In the first part of a series on the UX = Brand, the adventure of a web designer starts in a McDonald’s, where he discovers that there is a worm hole between the world of Branding and User Experience Design. Years later he learns that it is the Interface that connects both worlds. This is the first part in a series.

There he goes, the web designer, stepping up to the counter of an empty McDonald’s at 3 o’clock in the morning. He is scanning the overhead menu, putting a cheeseburger in his mental shopping basket. “Cheezubahga, onegaishimasu,” we hear him say, “with an iced tea.”

Waiting for his order, he examines the wireframe of the display on the cash register, the mechanical logic of the deep fat fryers, the input/output logic of the ice cream dispenser. Coming late from work, with his mind still in design mode, he starts tracing the restaurant’s interaction model, drawing arrows from the entrance to the counter to the tables to the trash cans; seeing how the conveyor-belt kitchen, the trays with the paper liners, the bolted down seats and the meals comprise a single, complete customer interface. “They must have run usability tests,” he thinks, taking his tray to the table.

Hungry For Food = Hungry For Words Link

When we are hungry for food, we follow similar patterns as when we are hungry for information. Similar, infantile patterns. At both times, we fall into a mode of dull impatient demand. We want everything immediately with as little interaction as possible. We want exactly what we expect in the way we are used to get it. When hungry, the last thing we fancy is thinking or making difficult decisions. Because, well, that’s how our body works. And that’s why after a hard day of work we often sleepwalk to McDonald’s.

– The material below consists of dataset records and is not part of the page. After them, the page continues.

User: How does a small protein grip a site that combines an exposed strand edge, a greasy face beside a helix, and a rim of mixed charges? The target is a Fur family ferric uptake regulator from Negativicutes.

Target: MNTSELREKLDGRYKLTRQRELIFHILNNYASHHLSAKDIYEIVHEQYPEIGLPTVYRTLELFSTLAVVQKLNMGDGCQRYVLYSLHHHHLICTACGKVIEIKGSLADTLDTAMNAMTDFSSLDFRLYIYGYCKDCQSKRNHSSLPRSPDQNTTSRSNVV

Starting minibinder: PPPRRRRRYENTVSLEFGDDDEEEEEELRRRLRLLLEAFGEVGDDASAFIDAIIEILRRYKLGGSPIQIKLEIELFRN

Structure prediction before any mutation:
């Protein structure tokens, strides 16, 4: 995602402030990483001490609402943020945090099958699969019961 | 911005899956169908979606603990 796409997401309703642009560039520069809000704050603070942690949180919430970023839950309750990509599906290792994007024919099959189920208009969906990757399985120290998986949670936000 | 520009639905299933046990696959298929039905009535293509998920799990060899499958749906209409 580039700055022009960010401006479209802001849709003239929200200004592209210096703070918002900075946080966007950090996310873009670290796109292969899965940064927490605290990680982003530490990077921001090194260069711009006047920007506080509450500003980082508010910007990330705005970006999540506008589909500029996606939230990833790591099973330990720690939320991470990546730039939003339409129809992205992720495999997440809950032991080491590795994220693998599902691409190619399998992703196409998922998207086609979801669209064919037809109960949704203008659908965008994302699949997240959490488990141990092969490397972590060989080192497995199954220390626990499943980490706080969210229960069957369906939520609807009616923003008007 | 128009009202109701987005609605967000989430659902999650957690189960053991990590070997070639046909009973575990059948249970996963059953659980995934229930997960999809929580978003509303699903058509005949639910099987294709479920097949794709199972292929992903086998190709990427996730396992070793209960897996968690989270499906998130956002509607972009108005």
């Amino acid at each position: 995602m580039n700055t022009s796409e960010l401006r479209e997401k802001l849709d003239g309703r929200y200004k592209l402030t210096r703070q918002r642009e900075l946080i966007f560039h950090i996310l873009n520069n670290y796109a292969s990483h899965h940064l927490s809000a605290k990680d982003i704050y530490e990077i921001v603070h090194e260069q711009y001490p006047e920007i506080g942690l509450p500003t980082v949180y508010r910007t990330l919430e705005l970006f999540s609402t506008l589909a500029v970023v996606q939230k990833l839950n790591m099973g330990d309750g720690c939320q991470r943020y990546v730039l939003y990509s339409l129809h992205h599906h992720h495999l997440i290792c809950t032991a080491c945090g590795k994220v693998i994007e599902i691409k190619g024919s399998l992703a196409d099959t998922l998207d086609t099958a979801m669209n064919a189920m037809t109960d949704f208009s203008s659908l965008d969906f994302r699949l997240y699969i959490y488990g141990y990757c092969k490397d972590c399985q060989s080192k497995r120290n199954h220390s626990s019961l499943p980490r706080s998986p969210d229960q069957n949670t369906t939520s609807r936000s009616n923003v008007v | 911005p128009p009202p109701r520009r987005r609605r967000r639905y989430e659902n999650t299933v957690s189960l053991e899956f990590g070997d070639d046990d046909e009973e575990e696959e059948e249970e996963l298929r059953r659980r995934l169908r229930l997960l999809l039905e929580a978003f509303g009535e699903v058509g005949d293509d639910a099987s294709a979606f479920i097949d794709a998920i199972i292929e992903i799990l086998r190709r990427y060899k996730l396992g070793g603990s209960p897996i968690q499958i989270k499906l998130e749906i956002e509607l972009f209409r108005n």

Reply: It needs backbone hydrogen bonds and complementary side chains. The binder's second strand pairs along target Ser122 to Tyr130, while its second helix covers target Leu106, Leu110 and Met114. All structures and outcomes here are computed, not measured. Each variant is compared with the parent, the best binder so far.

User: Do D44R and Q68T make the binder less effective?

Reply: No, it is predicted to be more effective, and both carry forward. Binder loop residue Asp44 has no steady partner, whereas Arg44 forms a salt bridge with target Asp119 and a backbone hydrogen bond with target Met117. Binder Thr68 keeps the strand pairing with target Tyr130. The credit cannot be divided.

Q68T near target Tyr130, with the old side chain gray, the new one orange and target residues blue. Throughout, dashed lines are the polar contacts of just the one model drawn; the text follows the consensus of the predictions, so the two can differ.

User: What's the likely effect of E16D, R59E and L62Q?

When we are hungry for knowledge, we inevitably become mentally passive and use all our energies to receive information. Because that’s how our brain works. And that’s why we blindly return to Google search when looking for data.

McDonald’s = Google Link

McDonald’s is designed for you to switch off your brain as soon as you enter the door. Buying and consuming a Cheeseburger is an automated routine — simple and mindless, like tying shoelaces or riding a bicycle. You don’t need to analyze, guess, evaluate or make difficult decisions because McDonald’s is built in a way that minimizes conscious action. Once learned, the transitions between each step of the ordering process are automatic and seamless. Moreover, in any of its franchises anywhere in the world, McDonald’s provides one consistent user experience. Once learned, ordering, buying and eating becomes an easy routine. It’s just like Google: blunt, focused and clear.


Both McDonalds and Google have a lot in common: both are designed for you to switch off your brain as soon as you enter the “door”.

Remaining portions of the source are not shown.